__About this exercise__
Of the lines in the material below, print only those from the one containing "The model finds" to the one containing "Predicted starting complex, target", ends included, exactly as written and without pictures.

------------------------------------------------

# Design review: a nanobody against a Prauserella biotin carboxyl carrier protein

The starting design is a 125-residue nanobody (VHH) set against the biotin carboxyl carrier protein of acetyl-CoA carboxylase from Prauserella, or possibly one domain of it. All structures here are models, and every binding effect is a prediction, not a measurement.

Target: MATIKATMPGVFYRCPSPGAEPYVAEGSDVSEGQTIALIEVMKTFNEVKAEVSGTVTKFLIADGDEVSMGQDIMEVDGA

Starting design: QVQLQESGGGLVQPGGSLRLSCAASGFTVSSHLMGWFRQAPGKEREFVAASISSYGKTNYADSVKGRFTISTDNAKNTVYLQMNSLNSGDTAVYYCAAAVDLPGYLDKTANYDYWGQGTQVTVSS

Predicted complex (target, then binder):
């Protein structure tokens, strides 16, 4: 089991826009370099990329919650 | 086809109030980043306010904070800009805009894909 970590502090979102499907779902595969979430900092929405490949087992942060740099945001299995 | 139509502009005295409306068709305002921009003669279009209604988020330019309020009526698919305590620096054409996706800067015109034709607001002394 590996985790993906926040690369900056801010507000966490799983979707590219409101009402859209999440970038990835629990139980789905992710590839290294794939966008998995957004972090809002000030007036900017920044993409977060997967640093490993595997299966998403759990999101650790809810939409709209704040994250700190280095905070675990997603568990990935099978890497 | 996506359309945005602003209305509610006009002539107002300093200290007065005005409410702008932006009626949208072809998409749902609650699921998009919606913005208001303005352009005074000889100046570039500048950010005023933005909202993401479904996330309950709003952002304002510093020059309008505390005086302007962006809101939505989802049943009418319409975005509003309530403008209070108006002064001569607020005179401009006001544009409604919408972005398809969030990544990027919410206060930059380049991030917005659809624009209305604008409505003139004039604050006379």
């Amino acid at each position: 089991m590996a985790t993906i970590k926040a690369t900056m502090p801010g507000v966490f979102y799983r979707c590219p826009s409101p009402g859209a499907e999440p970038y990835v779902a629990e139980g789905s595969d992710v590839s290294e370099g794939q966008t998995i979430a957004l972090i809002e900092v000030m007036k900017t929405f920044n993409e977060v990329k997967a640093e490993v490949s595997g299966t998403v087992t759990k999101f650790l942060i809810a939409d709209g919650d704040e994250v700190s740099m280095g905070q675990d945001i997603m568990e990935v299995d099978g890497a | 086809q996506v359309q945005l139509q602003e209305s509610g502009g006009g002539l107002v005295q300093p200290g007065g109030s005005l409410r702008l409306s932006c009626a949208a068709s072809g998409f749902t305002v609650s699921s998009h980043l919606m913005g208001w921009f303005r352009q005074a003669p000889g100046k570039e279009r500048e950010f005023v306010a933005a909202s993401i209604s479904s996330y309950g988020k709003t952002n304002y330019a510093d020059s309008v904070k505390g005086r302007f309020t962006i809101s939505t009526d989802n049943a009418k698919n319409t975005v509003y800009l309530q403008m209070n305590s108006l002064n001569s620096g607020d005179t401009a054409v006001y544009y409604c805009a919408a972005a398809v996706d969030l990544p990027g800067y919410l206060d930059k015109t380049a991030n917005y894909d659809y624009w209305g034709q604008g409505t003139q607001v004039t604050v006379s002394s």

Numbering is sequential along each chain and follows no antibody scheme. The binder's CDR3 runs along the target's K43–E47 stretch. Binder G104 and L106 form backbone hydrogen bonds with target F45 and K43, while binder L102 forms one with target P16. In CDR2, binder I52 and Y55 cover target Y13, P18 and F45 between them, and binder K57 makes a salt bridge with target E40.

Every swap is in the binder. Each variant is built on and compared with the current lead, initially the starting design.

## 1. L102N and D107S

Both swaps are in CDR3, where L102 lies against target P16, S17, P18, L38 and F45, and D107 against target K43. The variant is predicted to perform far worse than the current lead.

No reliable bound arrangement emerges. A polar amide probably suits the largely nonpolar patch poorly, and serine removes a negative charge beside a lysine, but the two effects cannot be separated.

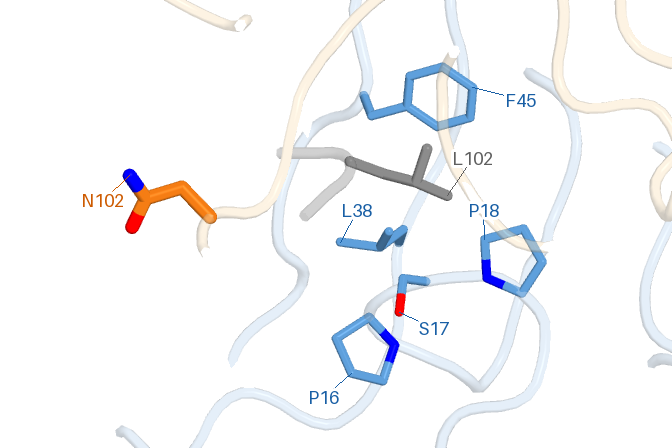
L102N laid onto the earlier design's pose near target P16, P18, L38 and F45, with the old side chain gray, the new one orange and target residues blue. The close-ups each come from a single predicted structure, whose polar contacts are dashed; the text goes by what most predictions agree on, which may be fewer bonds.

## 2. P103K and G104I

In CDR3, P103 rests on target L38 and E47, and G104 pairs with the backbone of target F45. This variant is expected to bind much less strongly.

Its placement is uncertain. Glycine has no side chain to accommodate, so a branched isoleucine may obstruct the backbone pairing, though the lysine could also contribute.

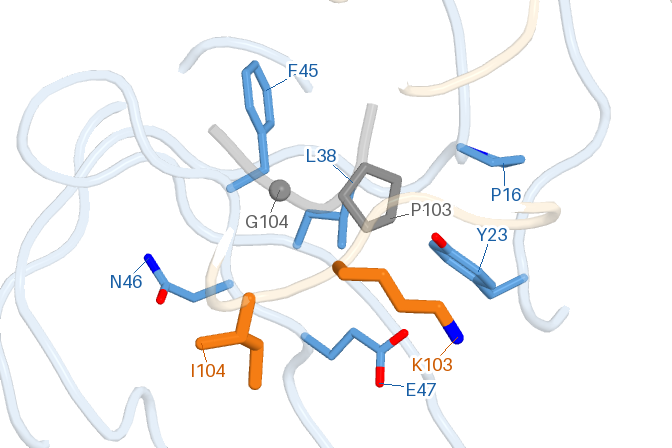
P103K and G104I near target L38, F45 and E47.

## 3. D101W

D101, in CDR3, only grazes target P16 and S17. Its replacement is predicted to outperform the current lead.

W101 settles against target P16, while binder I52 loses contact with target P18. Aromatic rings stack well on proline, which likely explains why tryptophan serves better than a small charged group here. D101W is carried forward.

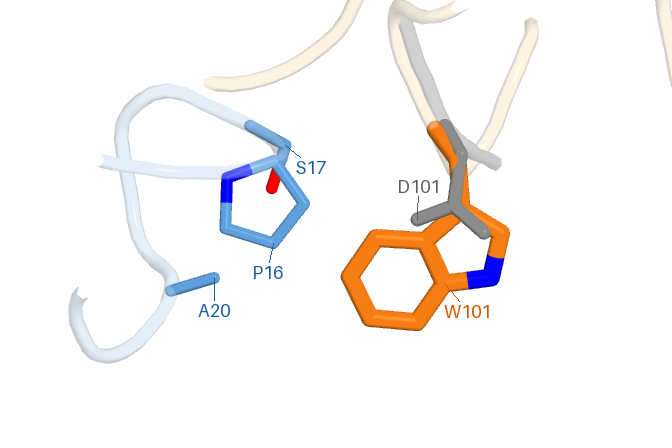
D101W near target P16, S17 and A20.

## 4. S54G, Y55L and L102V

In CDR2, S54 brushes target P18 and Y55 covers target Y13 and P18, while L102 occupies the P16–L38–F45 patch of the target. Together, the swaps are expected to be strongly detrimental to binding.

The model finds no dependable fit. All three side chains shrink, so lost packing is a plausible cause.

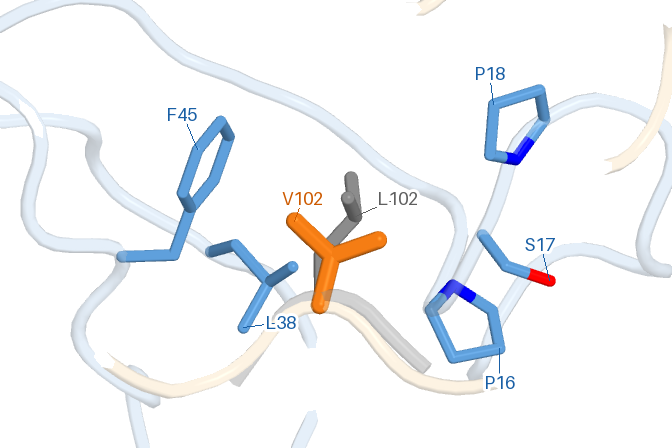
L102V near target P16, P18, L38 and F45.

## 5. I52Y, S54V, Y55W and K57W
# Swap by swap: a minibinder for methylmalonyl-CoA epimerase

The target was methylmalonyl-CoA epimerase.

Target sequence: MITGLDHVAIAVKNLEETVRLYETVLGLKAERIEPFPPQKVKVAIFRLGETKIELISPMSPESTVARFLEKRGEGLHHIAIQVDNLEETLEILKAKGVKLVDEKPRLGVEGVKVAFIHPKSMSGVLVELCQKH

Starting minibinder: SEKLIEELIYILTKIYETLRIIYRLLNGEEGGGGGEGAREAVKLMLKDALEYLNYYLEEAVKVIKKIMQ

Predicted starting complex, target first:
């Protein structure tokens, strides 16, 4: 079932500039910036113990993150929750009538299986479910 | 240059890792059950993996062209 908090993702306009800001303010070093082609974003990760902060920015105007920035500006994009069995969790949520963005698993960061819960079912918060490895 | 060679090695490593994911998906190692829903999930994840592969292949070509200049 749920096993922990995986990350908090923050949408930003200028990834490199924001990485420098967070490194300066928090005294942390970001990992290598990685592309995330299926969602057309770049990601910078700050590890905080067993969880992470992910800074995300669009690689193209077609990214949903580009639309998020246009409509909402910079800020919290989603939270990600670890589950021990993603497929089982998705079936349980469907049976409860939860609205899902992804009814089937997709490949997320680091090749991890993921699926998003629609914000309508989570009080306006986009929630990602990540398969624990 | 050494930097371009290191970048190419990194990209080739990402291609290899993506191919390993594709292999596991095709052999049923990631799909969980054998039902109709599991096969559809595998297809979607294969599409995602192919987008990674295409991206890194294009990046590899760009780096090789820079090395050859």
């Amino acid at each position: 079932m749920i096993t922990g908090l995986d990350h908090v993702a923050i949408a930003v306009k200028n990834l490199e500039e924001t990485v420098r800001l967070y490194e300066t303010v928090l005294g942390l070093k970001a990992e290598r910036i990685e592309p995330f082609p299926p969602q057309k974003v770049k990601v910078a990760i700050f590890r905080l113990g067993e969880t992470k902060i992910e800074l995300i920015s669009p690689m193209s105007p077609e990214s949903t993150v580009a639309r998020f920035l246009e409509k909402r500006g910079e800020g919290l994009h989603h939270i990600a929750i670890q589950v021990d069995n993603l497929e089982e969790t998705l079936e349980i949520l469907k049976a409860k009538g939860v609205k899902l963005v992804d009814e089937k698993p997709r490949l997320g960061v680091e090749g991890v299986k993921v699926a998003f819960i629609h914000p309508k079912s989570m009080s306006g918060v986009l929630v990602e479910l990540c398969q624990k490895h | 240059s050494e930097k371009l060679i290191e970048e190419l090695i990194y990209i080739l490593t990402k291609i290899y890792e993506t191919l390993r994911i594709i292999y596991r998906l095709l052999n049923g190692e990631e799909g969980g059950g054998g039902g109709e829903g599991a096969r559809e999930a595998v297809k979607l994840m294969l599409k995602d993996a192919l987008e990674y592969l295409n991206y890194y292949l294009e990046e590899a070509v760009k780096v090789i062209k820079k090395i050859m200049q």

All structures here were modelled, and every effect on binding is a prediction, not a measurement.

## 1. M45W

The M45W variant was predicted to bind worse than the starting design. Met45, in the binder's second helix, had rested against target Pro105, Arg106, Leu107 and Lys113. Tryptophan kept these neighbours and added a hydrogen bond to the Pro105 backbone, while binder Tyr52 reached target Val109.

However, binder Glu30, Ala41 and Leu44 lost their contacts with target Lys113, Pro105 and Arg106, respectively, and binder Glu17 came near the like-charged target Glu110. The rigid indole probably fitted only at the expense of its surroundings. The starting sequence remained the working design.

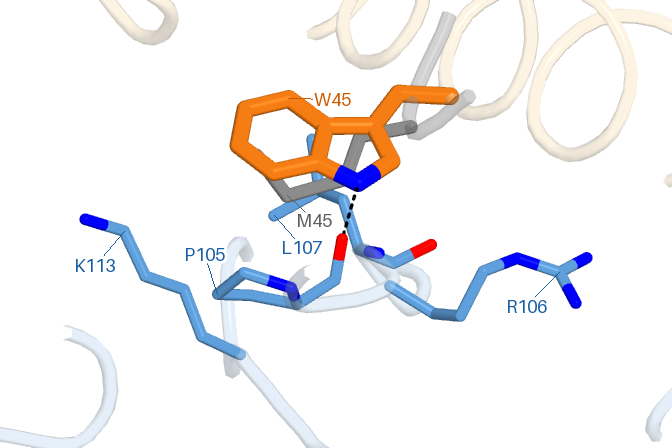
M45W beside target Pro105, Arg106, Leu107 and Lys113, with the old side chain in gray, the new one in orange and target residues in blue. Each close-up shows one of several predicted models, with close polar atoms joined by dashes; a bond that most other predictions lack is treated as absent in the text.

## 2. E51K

------------------------------------------------

__Expected answer__
The model finds no dependable fit. All three side chains shrink, so lost packing is a plausible cause.

L102V near target P16, P18, L38 and F45.

## 5. I52Y, S54V, Y55W and K57W
# Swap by swap: a minibinder for methylmalonyl-CoA epimerase

The target was methylmalonyl-CoA epimerase.

Target sequence: MITGLDHVAIAVKNLEETVRLYETVLGLKAERIEPFPPQKVKVAIFRLGETKIELISPMSPESTVARFLEKRGEGLHHIAIQVDNLEETLEILKAKGVKLVDEKPRLGVEGVKVAFIHPKSMSGVLVELCQKH

Starting minibinder: SEKLIEELIYILTKIYETLRIIYRLLNGEEGGGGGEGAREAVKLMLKDALEYLNYYLEEAVKVIKKIMQ

Predicted starting complex, target first:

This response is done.